Last week, 40 environmental civil society organisations (CSOs) sent a letter to the IFC, urging them not to approve the loan to Suzano because of the serious environmental and social impacts that the project would have in the region. 

The CSOs warned the IFC that the “Cerrado Project”, as well as the nearby development of further pulp expansion, has numerous and serious faults, amongst others: 

  • It will not reduce but increase poverty. For any new job it will create, it will take away many more, due to its extensive acquisition and use of land. While eucalyptus plantation work generates 1 to 2.7 jobs per 100 ha, the same surface feeds many families living on subsistence agriculture.
  • It is posing serious risks to the environment. Eucalyptus plantations are monoculture plantations and host little biodiversity. Their development by ploughing removes the remaining native Cerrado stands.
  • As it expands its plantations on previous pastures, it is actually fueling deforestation by pushing the cattle ranch industry towards the forest frontier, as demand for meat is not declining.
  • Its industrial plantations are depleting the local water table by consuming up to 30 litres per tree per day, on a scale of millions of trees. The deep root system of Cerrado vegetation plays a crucial role in retaining that water table. This is why the Cerrado is called ‘the cradle of waters’, preserving much of the water of Brazil. This deep-roots system of Cerrado vegetation plays a crucial role in retaining that water table and is eliminated by ploughing, and the Cerrado capacity to provide water to the subcontinent may collapse in less than 30 years.
  • Its “zero fossil fuel technology” will not reduce GHG emissions, but increase them, producing more emissions per unit of energy than coal. Uptake from eucalyptus plantations will only partially and temporarily offset the loss of natural vegetation and thus not effectively offset the carbon-intensive emissions from the pulp mill.
  • The new plantations, which inherently are very poor in biodiversity, will be used to produce carbon credits, providing additional profit for the company. If instead, native vegetation were to be allowed to regrow in these areas, it could store much more carbon, so the eucalyptus plantations actually have a high opportunity cost when it comes to carbon storage. 
  • Drying out the land also increases the risk of massive forest fires, exacerbated by the characteristics of eucalyptus, whose bark, in the presence of wind, may carry burning embers many kilometers away.
  • The mill will discharge persistent organic pollutants (POPs) in the fluvial system, and poison the local environment with pesticide air spraying over the plantations.
  • Far from strengthening the competitiveness of Brazil’s pulp and paper sector, it will add further support to a highly subsidised industry that is chronically relying on public money. 
  • Finally, there has been no real consultation with affected communities. Even worse, we could not find any indication that Suzano is planning on it. The project documentation also does not contain any sufficient research about remaining indigenous people in the area.

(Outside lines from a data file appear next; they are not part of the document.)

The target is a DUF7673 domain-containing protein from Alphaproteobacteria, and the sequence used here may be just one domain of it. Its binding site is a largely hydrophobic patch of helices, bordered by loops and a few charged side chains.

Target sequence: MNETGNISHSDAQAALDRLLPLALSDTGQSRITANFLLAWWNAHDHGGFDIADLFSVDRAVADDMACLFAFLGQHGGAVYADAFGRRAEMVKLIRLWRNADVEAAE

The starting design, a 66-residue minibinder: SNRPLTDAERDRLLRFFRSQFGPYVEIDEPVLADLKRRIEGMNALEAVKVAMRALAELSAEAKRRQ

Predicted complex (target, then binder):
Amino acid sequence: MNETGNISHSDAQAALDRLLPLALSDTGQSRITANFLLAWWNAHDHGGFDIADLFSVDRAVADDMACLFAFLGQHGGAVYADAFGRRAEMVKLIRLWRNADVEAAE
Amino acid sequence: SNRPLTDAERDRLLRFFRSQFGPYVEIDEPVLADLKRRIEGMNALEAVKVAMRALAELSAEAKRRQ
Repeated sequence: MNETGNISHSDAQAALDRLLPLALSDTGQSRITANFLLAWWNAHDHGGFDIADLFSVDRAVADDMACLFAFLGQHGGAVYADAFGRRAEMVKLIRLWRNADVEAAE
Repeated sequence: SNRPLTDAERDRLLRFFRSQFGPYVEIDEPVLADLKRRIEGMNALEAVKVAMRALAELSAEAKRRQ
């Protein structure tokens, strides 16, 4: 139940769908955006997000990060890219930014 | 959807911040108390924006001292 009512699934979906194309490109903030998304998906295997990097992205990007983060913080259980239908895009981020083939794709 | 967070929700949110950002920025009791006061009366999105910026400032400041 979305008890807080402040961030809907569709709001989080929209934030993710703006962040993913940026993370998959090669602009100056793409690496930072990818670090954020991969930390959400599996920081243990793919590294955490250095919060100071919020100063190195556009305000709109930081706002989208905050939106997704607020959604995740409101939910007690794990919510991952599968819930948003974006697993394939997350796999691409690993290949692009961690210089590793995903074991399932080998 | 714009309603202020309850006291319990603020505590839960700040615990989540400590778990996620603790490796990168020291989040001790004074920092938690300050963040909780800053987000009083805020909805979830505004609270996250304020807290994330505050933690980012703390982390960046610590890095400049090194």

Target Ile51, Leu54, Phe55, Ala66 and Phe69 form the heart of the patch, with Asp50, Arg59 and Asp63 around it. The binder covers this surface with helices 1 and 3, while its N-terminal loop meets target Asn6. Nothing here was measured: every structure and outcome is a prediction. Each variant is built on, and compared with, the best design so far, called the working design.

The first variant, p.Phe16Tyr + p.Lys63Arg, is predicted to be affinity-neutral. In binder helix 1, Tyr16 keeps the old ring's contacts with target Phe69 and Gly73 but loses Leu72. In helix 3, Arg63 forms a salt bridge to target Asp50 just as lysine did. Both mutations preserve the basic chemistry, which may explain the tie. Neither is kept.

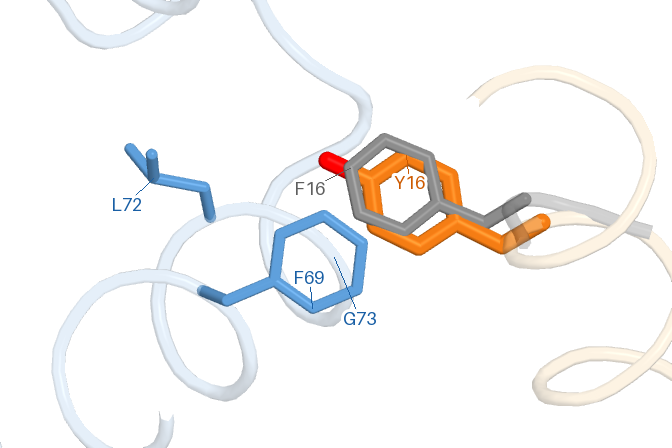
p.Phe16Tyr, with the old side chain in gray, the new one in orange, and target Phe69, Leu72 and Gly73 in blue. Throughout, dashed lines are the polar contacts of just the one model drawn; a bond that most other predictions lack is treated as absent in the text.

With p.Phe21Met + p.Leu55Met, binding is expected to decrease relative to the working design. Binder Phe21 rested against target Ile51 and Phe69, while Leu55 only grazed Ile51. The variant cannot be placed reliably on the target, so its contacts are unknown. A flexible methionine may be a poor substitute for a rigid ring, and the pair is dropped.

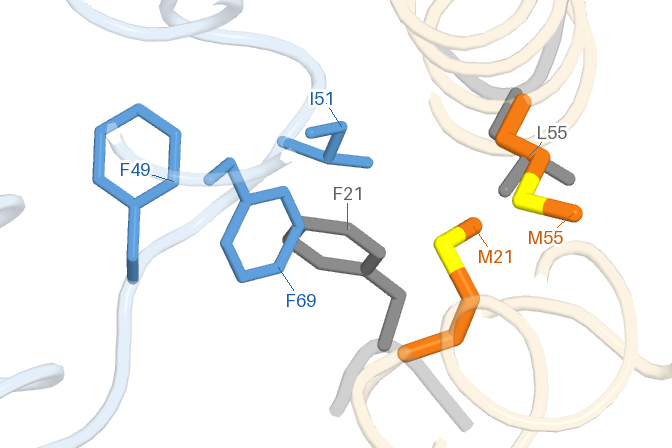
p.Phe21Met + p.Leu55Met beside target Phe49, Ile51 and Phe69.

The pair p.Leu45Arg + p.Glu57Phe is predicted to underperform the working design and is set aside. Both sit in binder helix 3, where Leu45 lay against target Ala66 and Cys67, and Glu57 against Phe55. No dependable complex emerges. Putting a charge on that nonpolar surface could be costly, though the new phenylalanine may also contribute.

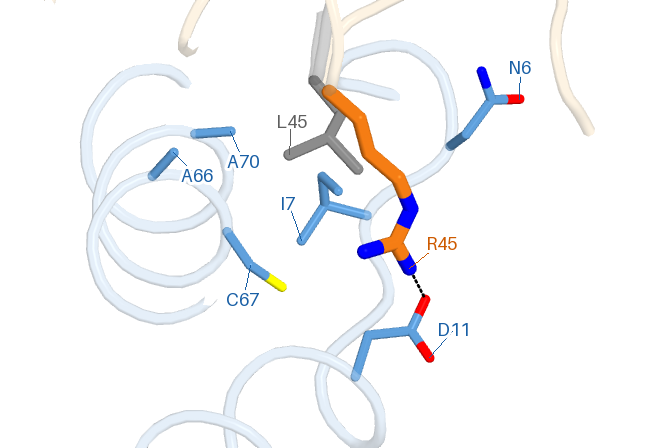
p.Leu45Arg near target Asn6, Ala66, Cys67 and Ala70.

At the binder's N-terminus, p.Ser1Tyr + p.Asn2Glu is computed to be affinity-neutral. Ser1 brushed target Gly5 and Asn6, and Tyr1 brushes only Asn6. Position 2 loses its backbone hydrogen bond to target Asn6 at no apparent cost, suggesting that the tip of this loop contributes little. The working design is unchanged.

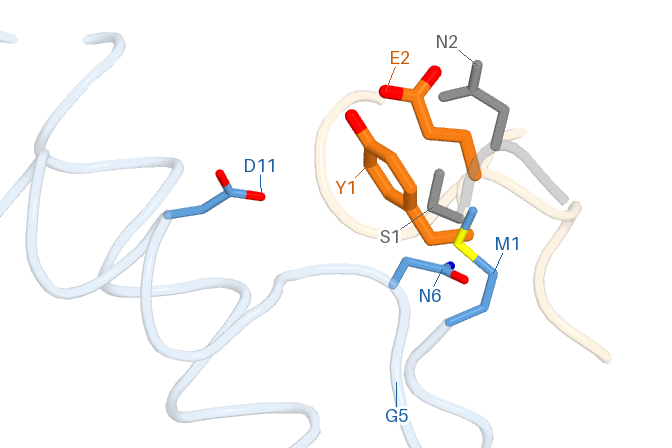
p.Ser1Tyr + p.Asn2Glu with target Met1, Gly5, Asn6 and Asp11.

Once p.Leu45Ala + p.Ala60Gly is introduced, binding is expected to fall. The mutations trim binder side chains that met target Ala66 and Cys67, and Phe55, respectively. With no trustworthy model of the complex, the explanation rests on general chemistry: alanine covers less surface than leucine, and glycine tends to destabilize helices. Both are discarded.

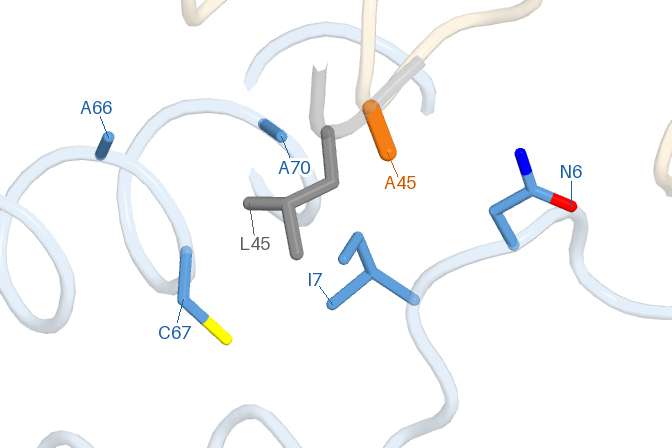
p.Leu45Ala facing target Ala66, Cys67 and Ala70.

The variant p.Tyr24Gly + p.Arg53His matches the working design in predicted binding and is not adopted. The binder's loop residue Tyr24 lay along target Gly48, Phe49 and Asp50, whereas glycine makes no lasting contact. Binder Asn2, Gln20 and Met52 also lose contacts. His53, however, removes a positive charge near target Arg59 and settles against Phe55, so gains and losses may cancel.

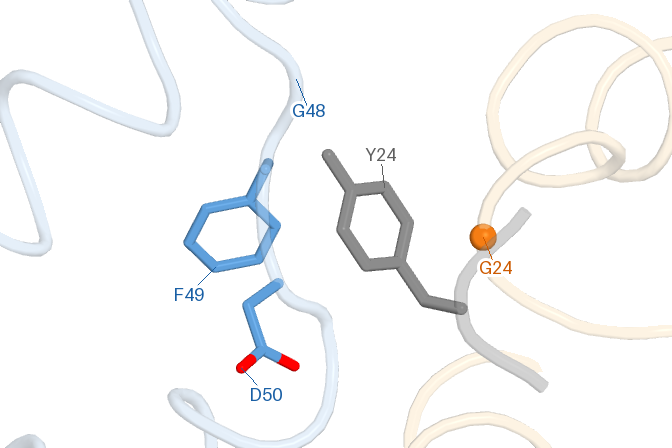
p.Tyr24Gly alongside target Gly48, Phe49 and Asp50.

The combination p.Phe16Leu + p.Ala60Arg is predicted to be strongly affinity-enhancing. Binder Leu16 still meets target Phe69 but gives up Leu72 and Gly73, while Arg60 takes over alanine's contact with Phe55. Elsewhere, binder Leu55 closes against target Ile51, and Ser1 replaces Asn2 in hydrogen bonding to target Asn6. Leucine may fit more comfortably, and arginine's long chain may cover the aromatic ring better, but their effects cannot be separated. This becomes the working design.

In short, Suzano’s “Cerrado Project” is not bringing the supposed benefits to development, poverty reduction, is not reducing climate emissions, nor increasing competitiveness. It doesn’t meet IFC standards and purposes, and therefore it doesn’t deserve this huge allocation of IFC’s resources. EPN therefore regrets the board’s decision to proceed with the Suzano loan. 

In the area between Ribas do Rio Pardo and Três Lagoas there are more mills, run or planned by different companies such as the Chilean giant Arauco and Eldorado, controlled by the notorious Indonesian group Asia Pulp & Paper (APP). Within a decade the production of eucalyptus pulp, has exploded from zero to more than 7 million tons per year. This is now the epicentre of pulp expansion in Brazil, hosting nearly a million hectares of eucalyptus plantations and two processing plants. This is why the impact of this mill is much worse.

Alongside a detailed briefing about the project, EPN has published in-depth research revealing the impacts of the ongoing and massive expansion of the pulp & paper industry in the area where the mill is planned. Within a microregion of 5 municipalities, two huge mills have been already built. One of them is now expanding to a second production line, while two more brand new mills are planned. Because of this explosive growth and its impacts, EPN and our partners will continue to scrutinise the activities of the Arauco, APP and Suzano – and their buyers and financiers.